### ASSIGNED TASK
Nothing but the exact lines from the one containing "Light threonine 31 to isoleucine, with" through the last line of the records below belongs in your answer.

### EXERCISE MATERIALS

*** Begin section ***

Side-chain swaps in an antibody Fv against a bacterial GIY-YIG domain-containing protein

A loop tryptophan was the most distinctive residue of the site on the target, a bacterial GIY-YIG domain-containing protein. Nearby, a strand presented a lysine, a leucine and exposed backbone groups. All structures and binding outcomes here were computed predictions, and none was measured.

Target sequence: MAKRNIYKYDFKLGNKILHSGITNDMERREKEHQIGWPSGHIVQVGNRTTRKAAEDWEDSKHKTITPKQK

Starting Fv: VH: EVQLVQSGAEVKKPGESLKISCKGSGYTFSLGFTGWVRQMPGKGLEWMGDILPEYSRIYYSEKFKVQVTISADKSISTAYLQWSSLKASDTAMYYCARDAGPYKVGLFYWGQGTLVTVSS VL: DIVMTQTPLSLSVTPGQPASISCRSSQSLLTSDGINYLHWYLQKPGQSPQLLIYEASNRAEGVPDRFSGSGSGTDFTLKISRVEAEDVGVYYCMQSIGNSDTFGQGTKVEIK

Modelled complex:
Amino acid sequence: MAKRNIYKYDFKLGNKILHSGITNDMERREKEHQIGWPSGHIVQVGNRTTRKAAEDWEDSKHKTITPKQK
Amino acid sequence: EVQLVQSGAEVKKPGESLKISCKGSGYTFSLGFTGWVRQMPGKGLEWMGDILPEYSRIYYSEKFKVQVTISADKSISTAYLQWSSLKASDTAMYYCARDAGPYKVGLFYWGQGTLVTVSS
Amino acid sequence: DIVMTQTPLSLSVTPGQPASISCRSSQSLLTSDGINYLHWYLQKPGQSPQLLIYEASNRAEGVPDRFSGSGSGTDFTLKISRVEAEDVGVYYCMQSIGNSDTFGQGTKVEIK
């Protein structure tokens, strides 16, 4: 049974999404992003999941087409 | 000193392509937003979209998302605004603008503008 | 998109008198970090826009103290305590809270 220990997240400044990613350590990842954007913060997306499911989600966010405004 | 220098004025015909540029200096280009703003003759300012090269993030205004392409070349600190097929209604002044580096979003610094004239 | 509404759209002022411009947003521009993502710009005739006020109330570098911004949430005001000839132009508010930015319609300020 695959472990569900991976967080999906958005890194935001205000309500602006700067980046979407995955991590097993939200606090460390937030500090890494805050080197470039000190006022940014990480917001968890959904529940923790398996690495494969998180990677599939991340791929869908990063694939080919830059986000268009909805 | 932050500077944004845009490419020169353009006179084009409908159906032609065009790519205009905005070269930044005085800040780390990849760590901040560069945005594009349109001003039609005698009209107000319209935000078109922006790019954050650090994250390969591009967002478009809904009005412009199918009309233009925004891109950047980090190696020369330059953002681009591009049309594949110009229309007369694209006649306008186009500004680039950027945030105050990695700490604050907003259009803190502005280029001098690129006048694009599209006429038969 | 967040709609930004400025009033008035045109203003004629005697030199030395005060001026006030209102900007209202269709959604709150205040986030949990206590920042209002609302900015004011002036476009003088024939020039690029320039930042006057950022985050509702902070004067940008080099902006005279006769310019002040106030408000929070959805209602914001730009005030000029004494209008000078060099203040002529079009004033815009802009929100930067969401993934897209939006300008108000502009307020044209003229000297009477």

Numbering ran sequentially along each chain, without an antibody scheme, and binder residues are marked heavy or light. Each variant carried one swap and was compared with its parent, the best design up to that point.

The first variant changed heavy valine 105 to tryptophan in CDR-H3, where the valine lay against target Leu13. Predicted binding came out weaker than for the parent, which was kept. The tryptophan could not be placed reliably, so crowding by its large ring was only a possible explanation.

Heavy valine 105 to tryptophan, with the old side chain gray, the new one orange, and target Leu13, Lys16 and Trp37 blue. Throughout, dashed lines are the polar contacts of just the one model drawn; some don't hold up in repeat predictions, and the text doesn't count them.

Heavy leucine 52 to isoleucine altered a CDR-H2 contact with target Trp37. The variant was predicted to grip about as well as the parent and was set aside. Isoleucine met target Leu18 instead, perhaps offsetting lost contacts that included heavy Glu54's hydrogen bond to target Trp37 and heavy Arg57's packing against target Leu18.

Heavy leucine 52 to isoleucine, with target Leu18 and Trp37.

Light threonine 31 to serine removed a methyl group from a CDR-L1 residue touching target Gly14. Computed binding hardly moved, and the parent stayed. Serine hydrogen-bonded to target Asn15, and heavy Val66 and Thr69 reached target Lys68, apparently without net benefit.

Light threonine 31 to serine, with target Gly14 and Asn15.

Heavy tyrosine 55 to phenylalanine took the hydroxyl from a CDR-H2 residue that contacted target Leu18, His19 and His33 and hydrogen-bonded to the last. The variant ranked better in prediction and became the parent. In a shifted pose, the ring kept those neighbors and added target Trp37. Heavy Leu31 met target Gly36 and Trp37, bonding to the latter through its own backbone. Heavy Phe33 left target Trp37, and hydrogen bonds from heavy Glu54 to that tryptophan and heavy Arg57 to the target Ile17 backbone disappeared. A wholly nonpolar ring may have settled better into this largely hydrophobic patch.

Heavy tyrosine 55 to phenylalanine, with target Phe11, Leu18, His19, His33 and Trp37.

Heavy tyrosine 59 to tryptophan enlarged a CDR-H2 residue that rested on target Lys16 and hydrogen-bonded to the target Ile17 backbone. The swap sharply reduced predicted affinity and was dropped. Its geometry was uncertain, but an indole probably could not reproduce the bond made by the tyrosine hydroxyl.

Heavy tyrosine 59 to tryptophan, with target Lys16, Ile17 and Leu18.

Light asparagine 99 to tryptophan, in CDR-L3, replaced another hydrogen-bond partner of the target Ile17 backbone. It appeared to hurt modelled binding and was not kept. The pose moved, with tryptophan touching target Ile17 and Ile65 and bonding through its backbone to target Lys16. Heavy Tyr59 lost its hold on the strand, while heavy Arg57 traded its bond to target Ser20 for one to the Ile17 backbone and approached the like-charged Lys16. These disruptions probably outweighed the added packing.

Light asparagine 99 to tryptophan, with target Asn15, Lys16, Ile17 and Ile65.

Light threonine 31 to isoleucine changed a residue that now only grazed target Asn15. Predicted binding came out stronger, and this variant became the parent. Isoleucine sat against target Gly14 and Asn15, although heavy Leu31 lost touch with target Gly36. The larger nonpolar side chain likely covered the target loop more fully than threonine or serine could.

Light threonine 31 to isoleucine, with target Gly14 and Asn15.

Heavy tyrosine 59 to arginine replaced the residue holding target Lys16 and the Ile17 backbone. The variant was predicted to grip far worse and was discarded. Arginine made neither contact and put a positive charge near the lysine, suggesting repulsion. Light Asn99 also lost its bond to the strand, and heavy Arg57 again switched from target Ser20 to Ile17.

*** End section ***

### THE ANSWER
Light threonine 31 to isoleucine, with target Gly14 and Asn15.

Heavy tyrosine 59 to arginine replaced the residue holding target Lys16 and the Ile17 backbone. The variant was predicted to grip far worse and was discarded. Arginine made neither contact and put a positive charge near the lysine, suggesting repulsion. Light Asn99 also lost its bond to the strand, and heavy Arg57 again switched from target Ser20 to Ile17.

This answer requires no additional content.